WIXOM, Mich. — When you’ve been around as long as Dee Cramer Inc. — the sheet metal and HVAC contractor was founded in 1937 — designing a sheet metal shop is not a novel task.
It’s an activity company officials have done numerous times: It built a massive new 56,000-square-foot headquarters off I-75 in Holly, Michigan, in 2001, and in recent years, it opened facilities in the Michigan communities of Lansing and Wixom. A new shop in Saginaw is currently under construction.
The privately owned Dee Cramer is one of the largest HVAC construction firms in the country. The Engineering News-Record (like Snips, a BNP Media publication) puts the company at No. 355 on its 2016 list of the top 600 specialty contractors in the nation.
Dee Cramer invited Snips into its Wixom shop, located in an industrial park about 30 minutes northwest of Detroit, for a tour and talk about what went in to putting the facility together.
Unlike some sheet metal contractors (see sidebar), Dee Cramer is a company that has long prided itself on being a full-service company, with large commercial and residential service operations.

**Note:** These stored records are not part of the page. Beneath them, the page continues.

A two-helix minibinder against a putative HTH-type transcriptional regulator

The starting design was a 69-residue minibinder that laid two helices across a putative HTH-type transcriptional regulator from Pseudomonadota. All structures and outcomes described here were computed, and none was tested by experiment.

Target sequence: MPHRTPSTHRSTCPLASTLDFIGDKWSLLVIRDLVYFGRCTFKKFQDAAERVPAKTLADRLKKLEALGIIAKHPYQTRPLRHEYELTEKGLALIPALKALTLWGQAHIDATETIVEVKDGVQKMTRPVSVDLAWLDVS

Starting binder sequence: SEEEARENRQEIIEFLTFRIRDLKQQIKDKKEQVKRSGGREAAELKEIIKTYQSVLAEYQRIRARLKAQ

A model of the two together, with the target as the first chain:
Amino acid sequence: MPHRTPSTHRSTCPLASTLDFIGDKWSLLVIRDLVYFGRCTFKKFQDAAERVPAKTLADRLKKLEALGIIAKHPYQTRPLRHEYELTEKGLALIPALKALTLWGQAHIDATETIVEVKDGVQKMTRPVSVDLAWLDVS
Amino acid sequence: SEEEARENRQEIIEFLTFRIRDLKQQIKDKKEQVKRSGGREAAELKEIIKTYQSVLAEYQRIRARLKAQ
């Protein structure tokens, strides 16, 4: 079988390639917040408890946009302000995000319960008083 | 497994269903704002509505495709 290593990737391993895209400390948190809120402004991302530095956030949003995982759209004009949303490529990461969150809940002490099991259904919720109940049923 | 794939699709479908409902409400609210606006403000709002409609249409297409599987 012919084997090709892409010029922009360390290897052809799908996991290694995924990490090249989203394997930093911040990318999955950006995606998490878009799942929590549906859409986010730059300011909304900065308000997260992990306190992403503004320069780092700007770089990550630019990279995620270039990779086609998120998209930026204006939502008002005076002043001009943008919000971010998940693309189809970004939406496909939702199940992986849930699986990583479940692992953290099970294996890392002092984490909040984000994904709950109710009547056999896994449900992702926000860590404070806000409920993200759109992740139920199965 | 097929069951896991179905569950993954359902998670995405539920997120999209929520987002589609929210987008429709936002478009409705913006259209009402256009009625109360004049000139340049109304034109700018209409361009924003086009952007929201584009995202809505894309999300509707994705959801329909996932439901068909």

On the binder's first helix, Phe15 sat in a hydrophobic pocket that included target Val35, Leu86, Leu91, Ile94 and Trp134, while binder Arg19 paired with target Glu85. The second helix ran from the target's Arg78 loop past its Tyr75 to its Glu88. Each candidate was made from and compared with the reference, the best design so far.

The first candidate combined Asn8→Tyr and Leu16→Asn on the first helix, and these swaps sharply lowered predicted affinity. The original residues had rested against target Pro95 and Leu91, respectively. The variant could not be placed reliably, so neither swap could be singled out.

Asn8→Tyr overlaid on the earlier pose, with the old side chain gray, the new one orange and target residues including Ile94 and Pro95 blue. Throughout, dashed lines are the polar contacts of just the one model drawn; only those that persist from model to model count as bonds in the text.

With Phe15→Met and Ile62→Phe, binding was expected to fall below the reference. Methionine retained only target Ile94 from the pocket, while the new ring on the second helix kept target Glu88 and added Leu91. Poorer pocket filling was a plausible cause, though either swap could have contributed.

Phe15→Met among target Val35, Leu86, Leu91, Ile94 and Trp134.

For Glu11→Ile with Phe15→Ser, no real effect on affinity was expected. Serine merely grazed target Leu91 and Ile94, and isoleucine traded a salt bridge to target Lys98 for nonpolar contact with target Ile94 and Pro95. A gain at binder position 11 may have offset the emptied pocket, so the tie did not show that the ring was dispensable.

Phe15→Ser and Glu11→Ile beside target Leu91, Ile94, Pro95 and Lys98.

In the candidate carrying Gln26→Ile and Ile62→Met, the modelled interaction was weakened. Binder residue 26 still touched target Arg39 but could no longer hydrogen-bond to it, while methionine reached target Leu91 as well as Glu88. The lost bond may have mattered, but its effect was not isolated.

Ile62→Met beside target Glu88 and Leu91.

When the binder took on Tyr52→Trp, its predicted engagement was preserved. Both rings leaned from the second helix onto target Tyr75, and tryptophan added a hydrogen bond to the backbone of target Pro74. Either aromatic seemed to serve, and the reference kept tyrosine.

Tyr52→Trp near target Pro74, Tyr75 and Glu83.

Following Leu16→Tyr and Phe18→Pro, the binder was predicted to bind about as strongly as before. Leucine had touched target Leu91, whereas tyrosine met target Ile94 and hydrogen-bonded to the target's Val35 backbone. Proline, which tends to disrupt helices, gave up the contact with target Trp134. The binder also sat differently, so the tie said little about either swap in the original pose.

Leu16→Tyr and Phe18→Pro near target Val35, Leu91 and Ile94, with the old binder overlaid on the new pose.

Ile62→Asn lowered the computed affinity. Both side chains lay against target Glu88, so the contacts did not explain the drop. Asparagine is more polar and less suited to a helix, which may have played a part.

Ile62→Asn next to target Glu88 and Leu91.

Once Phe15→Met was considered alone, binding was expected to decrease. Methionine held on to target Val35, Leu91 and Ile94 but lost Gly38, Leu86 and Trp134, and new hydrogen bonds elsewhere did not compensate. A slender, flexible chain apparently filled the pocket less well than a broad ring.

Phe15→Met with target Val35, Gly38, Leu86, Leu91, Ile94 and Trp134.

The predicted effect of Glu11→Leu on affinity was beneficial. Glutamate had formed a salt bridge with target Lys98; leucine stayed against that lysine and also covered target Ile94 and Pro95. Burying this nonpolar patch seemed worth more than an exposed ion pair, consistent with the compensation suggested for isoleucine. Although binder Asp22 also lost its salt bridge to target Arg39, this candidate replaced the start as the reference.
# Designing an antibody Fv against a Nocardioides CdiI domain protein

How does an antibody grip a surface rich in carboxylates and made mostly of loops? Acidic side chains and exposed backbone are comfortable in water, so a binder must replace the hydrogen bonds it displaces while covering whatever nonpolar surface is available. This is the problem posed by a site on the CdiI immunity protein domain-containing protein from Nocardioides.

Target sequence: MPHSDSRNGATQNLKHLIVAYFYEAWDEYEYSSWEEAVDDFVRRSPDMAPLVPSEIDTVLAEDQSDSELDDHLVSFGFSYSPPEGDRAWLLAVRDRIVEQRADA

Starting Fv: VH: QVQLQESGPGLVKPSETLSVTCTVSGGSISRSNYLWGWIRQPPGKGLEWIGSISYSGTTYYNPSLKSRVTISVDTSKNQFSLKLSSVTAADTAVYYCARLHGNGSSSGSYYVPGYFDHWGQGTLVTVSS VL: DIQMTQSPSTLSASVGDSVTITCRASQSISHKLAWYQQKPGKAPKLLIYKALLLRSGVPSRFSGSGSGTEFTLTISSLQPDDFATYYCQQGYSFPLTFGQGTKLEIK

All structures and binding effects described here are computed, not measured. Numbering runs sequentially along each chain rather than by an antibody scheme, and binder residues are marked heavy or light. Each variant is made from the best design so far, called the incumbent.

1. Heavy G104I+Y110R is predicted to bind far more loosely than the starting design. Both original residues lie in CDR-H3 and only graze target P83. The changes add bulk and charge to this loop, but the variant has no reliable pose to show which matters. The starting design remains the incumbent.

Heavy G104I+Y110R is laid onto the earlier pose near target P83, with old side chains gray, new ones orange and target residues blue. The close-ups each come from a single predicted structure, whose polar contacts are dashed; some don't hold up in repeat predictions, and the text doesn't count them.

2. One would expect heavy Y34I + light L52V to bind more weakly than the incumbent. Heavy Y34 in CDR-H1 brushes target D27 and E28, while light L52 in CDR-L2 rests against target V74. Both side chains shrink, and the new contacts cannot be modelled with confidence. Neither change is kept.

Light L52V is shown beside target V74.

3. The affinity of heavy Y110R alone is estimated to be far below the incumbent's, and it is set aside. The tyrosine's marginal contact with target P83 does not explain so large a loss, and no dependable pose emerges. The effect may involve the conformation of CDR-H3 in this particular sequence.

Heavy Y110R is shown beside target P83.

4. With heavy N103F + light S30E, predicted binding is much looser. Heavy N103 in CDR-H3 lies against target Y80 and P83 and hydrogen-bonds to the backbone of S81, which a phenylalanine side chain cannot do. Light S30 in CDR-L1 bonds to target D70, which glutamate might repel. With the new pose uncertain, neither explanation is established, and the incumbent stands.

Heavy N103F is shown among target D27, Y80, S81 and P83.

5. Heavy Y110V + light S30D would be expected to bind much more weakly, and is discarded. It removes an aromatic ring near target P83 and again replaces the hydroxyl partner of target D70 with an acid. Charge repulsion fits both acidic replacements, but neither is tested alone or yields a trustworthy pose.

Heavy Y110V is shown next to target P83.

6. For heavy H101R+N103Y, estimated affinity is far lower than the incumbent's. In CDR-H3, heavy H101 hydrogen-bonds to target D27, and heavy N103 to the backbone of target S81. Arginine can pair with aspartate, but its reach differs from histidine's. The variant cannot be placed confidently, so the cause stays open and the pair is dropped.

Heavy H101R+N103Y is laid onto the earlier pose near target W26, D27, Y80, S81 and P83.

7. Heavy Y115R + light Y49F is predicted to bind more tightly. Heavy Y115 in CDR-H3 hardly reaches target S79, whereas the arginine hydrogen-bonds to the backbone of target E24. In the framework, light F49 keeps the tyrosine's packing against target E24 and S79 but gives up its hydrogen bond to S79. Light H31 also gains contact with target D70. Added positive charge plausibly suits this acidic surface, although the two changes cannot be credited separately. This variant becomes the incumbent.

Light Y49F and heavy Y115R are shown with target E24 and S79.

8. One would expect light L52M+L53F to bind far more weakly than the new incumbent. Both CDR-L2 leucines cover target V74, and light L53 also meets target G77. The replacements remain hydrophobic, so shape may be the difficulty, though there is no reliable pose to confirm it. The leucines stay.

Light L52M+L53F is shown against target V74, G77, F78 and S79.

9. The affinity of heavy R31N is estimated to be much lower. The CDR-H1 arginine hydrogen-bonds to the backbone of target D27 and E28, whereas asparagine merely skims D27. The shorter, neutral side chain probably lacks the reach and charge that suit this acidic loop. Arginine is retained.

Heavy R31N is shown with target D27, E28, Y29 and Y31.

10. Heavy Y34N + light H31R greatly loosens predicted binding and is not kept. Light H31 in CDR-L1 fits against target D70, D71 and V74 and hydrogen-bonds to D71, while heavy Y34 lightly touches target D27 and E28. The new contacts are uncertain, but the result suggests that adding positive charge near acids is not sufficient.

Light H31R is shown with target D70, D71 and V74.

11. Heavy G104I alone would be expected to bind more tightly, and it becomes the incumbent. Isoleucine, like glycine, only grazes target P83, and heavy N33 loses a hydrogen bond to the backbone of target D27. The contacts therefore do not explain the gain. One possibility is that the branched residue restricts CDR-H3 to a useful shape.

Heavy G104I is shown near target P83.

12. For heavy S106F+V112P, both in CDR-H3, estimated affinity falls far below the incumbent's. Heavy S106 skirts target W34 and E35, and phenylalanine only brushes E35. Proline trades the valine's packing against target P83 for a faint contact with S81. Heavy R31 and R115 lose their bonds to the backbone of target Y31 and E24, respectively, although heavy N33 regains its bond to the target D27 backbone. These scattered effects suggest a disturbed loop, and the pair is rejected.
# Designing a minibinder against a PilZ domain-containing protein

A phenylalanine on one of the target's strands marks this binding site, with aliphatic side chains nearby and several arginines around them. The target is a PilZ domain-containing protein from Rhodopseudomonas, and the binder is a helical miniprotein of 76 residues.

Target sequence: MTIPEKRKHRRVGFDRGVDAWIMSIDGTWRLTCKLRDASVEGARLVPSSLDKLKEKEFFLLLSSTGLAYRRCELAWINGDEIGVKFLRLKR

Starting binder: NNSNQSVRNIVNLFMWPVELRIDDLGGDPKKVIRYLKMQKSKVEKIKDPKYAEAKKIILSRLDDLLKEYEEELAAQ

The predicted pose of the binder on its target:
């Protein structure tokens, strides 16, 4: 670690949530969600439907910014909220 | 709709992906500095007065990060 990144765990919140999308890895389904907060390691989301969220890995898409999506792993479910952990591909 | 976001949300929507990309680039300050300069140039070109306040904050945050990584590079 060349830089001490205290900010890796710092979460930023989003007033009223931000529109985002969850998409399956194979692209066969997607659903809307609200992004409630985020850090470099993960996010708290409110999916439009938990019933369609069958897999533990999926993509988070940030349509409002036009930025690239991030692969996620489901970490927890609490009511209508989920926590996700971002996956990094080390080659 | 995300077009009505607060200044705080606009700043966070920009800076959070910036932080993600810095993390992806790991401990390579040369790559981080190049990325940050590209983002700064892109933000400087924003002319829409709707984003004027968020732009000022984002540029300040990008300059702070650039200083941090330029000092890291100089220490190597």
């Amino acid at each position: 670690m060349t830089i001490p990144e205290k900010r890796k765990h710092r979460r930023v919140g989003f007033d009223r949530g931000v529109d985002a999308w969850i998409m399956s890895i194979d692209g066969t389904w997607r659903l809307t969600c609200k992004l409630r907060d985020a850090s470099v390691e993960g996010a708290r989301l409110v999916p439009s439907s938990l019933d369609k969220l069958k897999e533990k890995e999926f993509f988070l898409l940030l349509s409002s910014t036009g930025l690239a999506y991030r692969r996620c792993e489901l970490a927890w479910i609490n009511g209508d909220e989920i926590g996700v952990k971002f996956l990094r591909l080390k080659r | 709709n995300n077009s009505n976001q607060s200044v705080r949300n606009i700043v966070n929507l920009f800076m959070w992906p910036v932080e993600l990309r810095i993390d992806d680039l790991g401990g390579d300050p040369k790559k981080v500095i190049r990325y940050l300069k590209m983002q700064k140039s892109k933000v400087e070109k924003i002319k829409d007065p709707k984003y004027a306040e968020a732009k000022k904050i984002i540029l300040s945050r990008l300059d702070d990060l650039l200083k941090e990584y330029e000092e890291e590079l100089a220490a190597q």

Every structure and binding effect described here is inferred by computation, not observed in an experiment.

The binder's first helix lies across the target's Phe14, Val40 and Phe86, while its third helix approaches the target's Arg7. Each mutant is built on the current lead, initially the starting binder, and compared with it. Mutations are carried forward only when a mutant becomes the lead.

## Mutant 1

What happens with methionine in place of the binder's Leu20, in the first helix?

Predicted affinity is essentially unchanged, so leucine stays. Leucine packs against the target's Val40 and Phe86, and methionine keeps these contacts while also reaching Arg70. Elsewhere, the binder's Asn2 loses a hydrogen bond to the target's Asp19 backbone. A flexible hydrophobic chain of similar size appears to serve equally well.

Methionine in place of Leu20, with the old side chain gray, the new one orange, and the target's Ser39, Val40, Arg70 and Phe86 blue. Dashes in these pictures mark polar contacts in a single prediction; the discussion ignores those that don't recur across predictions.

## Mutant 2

“We pretty much do it all ourselves,” said Glenn Lamb, a 25-year Dee Cramer employee who works as the company’s fabrication division manager.
After almost eight decades in business, officials say they typically know how they want a shop to function when they move in or build a structure.
“We pretty much know the flow we want,” Lamb said.
The Wixom facility is 20,000 square feet with three loading docks running in and out of the rectangular-shaped building. It has a 6-foot coil line from Engel and a Vicon plasma cutting table. Lamb estimates that Dee Cramer processes around 50,000 pounds of ductwork here each month. About nine people work in the sheet metal shop.
One practice that the company has discovered improves shop efficiency is the use of carts wherever possible.
“We always try to keep it moving in one direction,” he said. “Always keep it moving toward the dock.”
Like many shops, workers try to minimize steps. Duct-forming machinery is situated close to cutting tables, and parts of the floor have mats and other materials that make the ductwork easier to move around.
“If I have to touch the duct more than once, I’m wasting money,” Lamb said.